3. Mix cooked pumpkin, ricotta and spinach together in a large bowl. Place a few tbs of mixture on one length of the mountain bread and roll up to form a tube. Repeat until all pumpkin mixture and mountain bread sheets are used up.
4. Place some of the tomato sauce at the bottom of the casserole dish to cover and then lay the tubes side by side in the dish. Spoon over the rest of the tomato mixture to coat. Sprinkle with cheese and bake for 20 mins.

Gluten free crunchy nut & seed muesli bars



I am sure I'm not the only one that looks at the ingredient list on most commercial muesli bars and am shocked by the number and quality of ingredients. Many of them contain so much added sugar, fat and artificial additives, not to mention ingredients that I have never heard of! These bars are a much healthier option but still super tasty. So simple and quick to make and my whole family love them (me included!)

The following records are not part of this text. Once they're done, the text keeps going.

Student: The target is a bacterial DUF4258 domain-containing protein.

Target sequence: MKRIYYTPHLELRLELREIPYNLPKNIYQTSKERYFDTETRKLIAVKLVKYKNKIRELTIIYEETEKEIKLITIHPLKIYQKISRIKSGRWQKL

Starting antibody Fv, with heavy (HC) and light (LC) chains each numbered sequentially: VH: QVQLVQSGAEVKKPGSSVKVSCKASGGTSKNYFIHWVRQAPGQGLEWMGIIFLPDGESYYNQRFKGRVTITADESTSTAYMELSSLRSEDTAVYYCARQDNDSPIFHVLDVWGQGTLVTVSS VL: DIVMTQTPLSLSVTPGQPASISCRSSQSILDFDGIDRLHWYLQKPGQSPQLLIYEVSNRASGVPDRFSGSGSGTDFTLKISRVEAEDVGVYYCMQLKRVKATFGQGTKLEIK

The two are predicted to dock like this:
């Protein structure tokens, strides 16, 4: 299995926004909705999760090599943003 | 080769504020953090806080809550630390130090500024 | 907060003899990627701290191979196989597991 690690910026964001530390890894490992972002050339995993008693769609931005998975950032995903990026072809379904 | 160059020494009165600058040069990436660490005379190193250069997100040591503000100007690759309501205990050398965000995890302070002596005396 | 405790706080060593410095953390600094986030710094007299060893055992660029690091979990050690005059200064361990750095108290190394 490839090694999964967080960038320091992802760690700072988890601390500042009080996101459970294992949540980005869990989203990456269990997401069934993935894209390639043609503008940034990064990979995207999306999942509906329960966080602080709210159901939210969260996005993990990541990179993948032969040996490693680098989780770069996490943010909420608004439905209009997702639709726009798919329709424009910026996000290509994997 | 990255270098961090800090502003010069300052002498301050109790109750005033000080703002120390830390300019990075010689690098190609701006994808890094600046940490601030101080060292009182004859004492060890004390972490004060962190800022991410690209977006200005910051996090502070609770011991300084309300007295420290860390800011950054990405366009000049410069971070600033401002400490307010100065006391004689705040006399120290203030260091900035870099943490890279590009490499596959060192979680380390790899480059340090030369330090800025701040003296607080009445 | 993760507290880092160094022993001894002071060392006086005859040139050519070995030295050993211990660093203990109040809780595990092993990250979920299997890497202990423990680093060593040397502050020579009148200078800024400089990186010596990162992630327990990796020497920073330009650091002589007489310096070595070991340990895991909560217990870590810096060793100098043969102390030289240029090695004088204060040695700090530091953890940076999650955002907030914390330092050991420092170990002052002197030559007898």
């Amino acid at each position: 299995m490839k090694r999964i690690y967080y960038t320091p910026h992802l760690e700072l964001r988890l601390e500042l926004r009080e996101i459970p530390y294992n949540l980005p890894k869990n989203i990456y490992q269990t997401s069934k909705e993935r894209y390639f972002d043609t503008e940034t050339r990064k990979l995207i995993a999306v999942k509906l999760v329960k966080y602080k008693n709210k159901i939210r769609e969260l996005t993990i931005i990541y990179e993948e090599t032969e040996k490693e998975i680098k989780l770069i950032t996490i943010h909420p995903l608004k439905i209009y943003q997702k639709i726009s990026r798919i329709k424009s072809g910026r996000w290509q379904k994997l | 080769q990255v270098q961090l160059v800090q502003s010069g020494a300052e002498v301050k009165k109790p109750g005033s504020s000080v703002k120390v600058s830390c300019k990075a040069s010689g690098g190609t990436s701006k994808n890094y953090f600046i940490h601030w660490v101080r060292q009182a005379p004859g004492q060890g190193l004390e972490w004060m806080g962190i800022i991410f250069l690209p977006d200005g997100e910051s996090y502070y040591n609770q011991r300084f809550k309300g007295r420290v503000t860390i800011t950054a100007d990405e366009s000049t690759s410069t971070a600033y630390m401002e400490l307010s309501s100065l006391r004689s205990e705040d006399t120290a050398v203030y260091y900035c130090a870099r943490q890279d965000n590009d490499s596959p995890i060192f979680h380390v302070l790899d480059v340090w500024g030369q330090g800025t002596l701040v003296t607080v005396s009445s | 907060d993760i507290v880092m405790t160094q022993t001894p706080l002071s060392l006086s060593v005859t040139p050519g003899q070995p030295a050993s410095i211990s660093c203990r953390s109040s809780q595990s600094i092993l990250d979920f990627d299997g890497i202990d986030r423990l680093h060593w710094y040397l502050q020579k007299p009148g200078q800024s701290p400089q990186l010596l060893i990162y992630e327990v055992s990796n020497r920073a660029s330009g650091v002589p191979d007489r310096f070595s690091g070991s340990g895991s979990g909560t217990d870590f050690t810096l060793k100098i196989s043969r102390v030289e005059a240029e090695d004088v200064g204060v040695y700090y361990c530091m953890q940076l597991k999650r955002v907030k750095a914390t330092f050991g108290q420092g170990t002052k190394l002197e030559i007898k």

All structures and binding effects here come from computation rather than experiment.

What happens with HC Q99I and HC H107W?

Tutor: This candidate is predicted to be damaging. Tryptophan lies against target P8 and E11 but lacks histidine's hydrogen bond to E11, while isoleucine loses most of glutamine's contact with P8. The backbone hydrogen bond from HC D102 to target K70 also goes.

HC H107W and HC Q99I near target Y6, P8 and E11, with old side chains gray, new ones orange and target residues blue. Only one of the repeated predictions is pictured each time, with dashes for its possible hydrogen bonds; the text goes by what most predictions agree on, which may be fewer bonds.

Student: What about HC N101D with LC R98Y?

0.3 cup of light olive oil or macadamia oil
0.3 cup honey or 100% maple syrup
0.5 cup of peanut butter (no added salt and sugar- sanitarium brand)
2 cups of puffed rice
0.5 cup of mixed seeds
1.5 cups of puffed amaranth (or millet)

1. Preheat oven to 160C (fanforced). Line a slice tray with baking paper.
2. Place oil, honey and peanut butter in a bowl and microwave for approximately a minute or until melted. Stir until combined.
3. Place all the dry ingredients into a large bowl and combine well. Pour liquid mixture over the dry ingredients and stir through until well coated.
4. Pour mixture into tray and press down firmly. Place in oven for  ~30 mins or until lightly brown on top.
5. Allow to cool before placing in fridge for 30mins. Slice into bars.
Store in an air tight container in the fridge.

These bars can easily be made nut free by using tahini (sesame seed paste) instead of peanut butter. Puffed rice is found in the health food aisles of most supermarkets whilst the amaranth and millet are normally only found in health food shops. If the amaranth or millet is not available, substituting with more puffed rice would be fine.